Mais voilà. Par le biais de Alphonse, Dacien revenait à ses premiers amours. Cette impudicité de se sentir objet, dominant et dominé en même temps, cela le faisait frémir.

Sous les habiles de son partenaire de jeu, son audace ne cessait de s’accroitre. Tant bien que mal, qu’à force de frôler sa nuque, un léger frisson parcourut son dos et mit ses sens en éveil. Le voilà le point sensible du Brun. La fin de sa chevelure, la naissance du dos. Le creux que toutes les donzelles adoraient malaxer sans retenu. Un seul ongle se baladant là et l’avidité de convoitise se multipliait en l’emprisonnant dans cette ronde de plaisir qui devait être assouvi coûte que coûte. L’Arrogant se rapprocha du bureau du comptable. Ses lèvres ne se défaisaient plus de son cou avec quelques morsures douces signe de vouloir croquer la victime sur le champ. Et si le seul amusement dans ce bas monde devait ne jamais s’arrêter pour lui, ce serait celui-là….Ou presque.

Sans décence, une de ses dextres se posa sur le bureau de Alphonse. Prêt à tout faire voler dans la pièce, Dacien allait prendre son élan.
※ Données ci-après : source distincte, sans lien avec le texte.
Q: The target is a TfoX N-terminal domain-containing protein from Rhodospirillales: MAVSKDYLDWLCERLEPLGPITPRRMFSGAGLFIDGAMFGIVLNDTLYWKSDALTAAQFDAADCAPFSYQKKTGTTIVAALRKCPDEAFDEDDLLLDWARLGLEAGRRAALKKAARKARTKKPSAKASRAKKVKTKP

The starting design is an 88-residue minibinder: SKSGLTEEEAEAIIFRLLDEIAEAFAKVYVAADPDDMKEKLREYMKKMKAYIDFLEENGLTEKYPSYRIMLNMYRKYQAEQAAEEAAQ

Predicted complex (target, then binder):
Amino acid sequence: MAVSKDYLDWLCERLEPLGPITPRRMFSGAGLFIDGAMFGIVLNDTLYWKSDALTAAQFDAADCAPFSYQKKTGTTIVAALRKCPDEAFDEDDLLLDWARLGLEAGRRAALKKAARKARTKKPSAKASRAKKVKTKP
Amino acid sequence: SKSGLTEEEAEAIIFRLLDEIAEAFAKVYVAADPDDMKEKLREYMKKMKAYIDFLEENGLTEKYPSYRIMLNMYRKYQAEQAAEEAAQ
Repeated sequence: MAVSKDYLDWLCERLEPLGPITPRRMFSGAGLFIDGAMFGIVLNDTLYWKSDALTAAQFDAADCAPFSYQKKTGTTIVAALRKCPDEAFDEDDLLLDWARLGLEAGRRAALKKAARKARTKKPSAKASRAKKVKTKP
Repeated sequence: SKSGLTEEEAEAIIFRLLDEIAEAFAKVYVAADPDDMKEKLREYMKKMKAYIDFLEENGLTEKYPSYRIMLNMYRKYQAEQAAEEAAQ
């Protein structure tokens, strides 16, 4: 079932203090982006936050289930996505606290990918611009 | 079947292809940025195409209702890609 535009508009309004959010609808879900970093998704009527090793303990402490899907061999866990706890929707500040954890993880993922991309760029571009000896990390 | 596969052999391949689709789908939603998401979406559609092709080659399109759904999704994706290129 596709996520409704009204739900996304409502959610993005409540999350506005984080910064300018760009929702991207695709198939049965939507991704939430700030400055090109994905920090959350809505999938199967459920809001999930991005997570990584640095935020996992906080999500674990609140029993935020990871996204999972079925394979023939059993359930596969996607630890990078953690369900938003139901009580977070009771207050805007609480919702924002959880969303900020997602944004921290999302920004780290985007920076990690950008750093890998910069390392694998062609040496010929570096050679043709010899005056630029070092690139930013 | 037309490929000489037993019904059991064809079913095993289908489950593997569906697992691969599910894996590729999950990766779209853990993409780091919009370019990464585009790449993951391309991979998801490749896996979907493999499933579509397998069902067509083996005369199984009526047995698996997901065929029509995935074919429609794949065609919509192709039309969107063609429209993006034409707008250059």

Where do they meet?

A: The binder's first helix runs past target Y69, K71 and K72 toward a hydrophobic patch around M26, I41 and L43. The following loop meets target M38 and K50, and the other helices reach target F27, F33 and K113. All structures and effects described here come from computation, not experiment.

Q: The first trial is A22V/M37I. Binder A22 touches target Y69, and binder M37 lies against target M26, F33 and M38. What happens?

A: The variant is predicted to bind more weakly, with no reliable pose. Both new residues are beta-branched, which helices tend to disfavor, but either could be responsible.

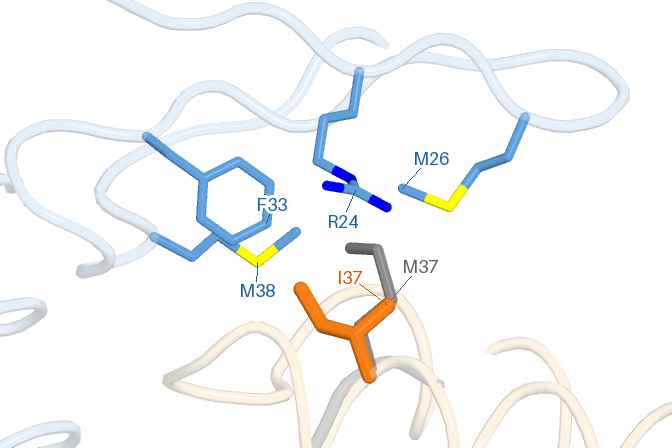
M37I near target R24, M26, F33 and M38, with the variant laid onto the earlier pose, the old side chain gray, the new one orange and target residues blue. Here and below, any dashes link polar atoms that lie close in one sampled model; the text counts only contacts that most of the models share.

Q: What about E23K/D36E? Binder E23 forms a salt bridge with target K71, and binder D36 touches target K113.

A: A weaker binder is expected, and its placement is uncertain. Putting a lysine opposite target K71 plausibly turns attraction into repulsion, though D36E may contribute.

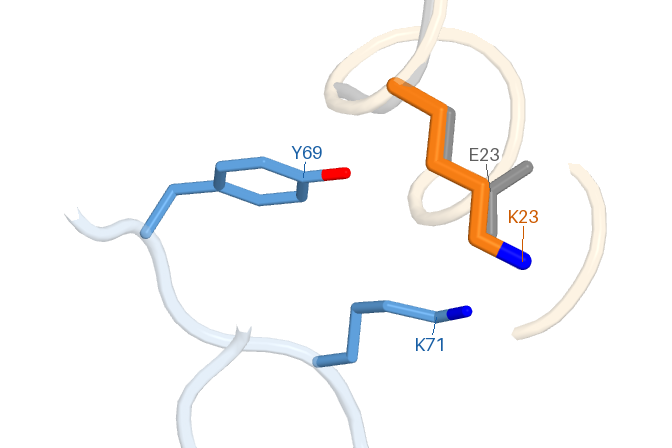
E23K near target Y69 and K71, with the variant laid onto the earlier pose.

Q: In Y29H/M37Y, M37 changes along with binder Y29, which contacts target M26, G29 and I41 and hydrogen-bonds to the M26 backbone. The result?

L’alcool commençait un peu à se dissiper, le laissant revenir lentement à la réalité de cette nuit déjà bien avancée. Son organe charnu parcourant encore quelques endroits de l’épiderme du Flamand, ayant des difficultés à se défaire de ce grain de peau au parfum se délicat, un bruit sourd vint tout couper.
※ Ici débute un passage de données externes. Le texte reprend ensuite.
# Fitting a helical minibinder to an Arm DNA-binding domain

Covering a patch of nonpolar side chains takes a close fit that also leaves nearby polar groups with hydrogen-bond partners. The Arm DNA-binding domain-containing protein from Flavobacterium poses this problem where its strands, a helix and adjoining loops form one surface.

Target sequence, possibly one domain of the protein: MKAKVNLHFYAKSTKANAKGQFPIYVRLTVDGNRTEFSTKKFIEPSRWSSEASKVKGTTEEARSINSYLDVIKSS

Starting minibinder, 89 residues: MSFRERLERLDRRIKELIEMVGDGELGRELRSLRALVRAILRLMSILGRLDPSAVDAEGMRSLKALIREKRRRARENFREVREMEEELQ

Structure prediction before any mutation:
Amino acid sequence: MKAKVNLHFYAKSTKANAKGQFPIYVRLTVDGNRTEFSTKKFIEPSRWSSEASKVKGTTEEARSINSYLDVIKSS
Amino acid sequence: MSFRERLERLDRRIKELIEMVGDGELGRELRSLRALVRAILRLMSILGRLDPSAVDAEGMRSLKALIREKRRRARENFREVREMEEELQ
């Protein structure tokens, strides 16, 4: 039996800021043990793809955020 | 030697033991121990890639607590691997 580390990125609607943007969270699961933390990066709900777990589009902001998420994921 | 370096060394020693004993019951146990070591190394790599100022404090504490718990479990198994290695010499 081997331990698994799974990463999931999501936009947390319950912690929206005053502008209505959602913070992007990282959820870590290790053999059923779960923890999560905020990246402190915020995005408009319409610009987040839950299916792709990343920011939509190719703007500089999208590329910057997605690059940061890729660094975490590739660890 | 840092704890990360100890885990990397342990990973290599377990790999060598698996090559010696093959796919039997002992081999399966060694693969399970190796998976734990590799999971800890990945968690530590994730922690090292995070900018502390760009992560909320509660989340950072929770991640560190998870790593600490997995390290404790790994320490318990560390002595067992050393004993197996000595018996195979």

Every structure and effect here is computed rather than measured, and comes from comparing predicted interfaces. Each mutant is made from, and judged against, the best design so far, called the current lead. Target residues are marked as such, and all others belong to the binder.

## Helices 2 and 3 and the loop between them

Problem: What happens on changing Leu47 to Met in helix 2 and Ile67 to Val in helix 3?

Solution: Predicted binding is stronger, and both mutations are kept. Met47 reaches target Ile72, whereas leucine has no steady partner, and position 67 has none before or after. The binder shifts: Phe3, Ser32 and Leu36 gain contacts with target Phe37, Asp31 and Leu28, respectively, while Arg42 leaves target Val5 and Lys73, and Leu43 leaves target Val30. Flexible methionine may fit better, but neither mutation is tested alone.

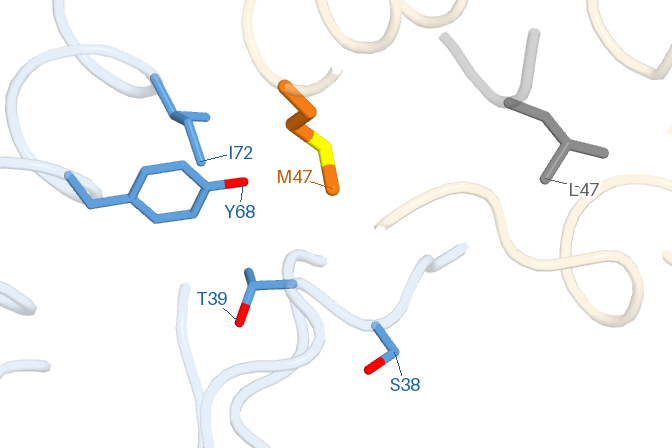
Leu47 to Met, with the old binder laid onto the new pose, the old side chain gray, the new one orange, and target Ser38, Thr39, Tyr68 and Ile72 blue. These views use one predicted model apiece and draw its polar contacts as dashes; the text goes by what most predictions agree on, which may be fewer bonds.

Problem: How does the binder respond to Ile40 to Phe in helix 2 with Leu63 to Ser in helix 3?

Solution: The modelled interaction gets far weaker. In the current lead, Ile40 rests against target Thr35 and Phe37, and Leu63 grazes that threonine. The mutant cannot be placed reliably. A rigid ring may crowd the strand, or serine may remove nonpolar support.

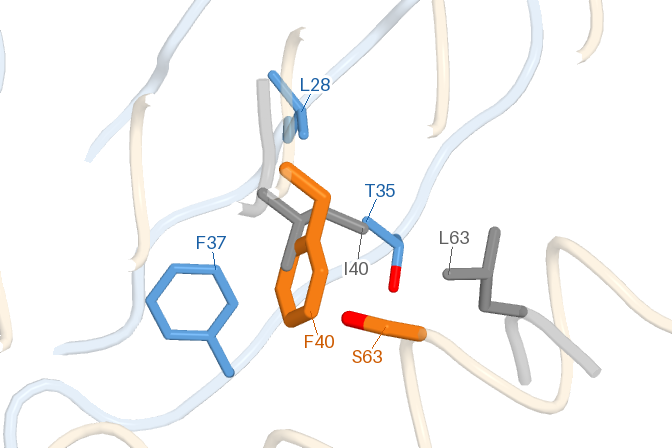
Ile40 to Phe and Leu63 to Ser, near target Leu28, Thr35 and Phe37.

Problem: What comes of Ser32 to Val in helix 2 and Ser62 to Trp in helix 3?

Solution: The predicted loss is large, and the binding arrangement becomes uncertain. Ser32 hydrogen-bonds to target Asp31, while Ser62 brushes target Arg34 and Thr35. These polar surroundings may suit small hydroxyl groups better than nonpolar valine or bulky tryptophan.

Son minois d’Arrogant se leva, observa qui était présent et un sourire en coin narquois fit son apparition. Un pouce essuya lentement un coin de sa bouche. Une mèche de cheveux descendit devant ses yeux cachant la lueur de ses rétines. Une petite lumière scintillante dans son regard presque jubilatoire de pouvoir entrainer le patron dans cette folie furieuse qu’il aimait atteindre. Dacien avait ce don de savoir ce que voulait ses partenaires de tout sexe et il avait en plus l’arrogance de le clamer haut et fort. Si Cersei avait des doutes sur ses virées nocturnes, les autres employés du Bordel n’en savaient rien et encore moins Adryan. Du moins, c’Est-ce que le Narcissique pensait. Le Brun aurait pu jubiler largement d’avoir ce droit d’emprise sur le patron mais il ne fit rien. Et alors que ses jades ne lâchaient plus le nobliau de l’Aphrodite, un drôle de sentiment passa dans ses tripes. Bizarrement, un picotement vint assaillir son for intérieur. Depuis déjà quelques temps, en osant l’observer plus attentivement, Dacien s’abdiquait à une accortise sans précédent envers l’efféminé. Au départ, à la première rencontre, cela n’était pourtant pas gagné. Cependant, à force de voir trainer le barman dans le Bordel, l’Arrogant appréciait de plus en plus son visage, ses traits fins et ses courbes longilignes camouflées par des vêtements qui tentaient à deviner les formes.

Le silence se faisait de glace. Adryan le rompit en déclarant devoir faire les comptes. Un sourcil se leva, Dacien se raccoutra comme il se devait et d’un ton arrogant comme à son habitude.


Tu es saoul Adryan. Tu vas mettre des zéros en trop.

Pas de cadeaux non. Il venait d’interrompre le meilleur moment de sa journée. Le nobliau venait de couper toutes les envies du Brun. Là, c’était bien mal joué. Et si l’efféminé n’avait jamais vu le Courtisan dans une rage folle, il risquait d’en être surpris, désarmé mais surtout de le détester encore plus.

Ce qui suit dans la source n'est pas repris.